Um casamento em que a família de origem ocupa espaço central tende a enfrentar problemas como:
- Distanciamento emocional
- Discussões constantes
- Falta de cumplicidade
- Sensação de abandono dentro da própria relação
A longo prazo, esses fatores corroem a parceria e tornam o vínculo mais frágil.
Casar é reorganizar papéis – não abandonar os pais!
Ao casar, você assume novas responsabilidades. Isso significa:
- Dar prioridade ao que constrói com seu parceiro(a)
- Criar espaço exclusivo para o casal
- Tomar decisões em conjunto
- Manter o vínculo com os pais, mas com novos limites
Casar é escolher construir uma nova história sem precisar romper com as suas raízes.
E como equilibrar o amor pelos pais e o compromisso com o casamento?
É possível desde que:
- Estabelecer limites claros sem se sentir culpado
- Valorizar o tempo a dois
- Reservar momentos para estar com a família de origem (pais) e manter momentos de qualidade com eles.
- Conversar abertamente sobre as dificuldades no casal – entre o casal.
Esse equilíbrio e fortalece os dois lados.

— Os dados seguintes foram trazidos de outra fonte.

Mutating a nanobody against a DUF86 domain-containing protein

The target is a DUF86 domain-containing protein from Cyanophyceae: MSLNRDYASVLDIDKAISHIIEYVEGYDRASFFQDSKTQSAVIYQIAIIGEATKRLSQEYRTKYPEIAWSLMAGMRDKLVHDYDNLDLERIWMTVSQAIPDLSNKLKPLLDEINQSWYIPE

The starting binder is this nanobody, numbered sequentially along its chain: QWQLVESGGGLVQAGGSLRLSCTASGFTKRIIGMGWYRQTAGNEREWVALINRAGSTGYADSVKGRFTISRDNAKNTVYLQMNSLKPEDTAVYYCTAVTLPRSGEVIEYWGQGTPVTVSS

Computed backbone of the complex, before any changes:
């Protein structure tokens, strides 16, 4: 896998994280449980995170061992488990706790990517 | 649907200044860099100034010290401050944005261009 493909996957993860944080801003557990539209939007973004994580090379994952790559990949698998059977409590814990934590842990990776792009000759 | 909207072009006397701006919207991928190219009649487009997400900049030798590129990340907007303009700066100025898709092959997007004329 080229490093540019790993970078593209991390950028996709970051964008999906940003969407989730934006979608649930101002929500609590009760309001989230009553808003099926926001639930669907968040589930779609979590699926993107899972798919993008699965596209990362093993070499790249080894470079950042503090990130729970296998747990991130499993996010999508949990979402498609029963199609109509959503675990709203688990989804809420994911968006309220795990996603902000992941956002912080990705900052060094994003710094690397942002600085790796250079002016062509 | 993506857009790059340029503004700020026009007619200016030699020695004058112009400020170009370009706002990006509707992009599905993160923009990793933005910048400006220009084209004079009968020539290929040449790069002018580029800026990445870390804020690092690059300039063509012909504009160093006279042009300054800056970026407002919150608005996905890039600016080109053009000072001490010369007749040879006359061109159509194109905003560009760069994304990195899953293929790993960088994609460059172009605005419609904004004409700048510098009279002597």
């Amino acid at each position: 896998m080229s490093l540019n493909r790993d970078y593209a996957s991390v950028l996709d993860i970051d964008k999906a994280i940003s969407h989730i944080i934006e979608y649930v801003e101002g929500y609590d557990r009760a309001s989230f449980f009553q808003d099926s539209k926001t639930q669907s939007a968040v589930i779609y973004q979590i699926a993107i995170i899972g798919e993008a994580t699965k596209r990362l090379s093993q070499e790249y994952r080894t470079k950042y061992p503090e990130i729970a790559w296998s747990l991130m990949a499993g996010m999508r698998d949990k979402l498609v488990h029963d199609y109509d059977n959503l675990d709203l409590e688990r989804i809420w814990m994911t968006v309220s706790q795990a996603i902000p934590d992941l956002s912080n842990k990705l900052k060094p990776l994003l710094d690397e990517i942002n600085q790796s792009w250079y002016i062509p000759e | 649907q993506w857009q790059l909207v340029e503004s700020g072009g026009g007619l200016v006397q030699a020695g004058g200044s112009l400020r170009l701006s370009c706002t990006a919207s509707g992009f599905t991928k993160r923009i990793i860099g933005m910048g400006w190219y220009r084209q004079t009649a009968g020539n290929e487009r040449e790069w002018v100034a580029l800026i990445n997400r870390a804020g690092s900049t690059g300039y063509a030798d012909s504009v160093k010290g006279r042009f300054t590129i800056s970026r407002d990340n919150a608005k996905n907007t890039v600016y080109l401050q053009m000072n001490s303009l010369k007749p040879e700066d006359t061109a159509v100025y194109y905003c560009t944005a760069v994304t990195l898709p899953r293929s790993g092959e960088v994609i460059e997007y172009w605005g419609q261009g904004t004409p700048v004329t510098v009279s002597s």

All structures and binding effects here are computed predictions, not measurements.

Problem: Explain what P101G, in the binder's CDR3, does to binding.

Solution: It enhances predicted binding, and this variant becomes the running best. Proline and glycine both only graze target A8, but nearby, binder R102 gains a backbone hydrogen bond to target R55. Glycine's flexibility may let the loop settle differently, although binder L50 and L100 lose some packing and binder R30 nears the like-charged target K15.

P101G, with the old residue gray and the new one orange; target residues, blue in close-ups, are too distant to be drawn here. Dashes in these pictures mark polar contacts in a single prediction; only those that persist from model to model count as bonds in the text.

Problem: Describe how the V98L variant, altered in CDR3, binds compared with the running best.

Se esse equilíbrio parece impossível, a terapia de casal pode ser um caminho. Com apoio profissional, é possível aprender a alinhar limites, fortalecer a parceria e construir uma relação saudável sem abrir mão da família de origem. Casar é, de certa forma, “se divorciar dos pais” – não no sentido de abandono, mas de reorganização de papéis. É assumir o compromisso de colocar a relação em primeiro lugar, construir uma família sólida e, ao mesmo tempo, honrar os pais sem perder a sua própria identidade conjugal.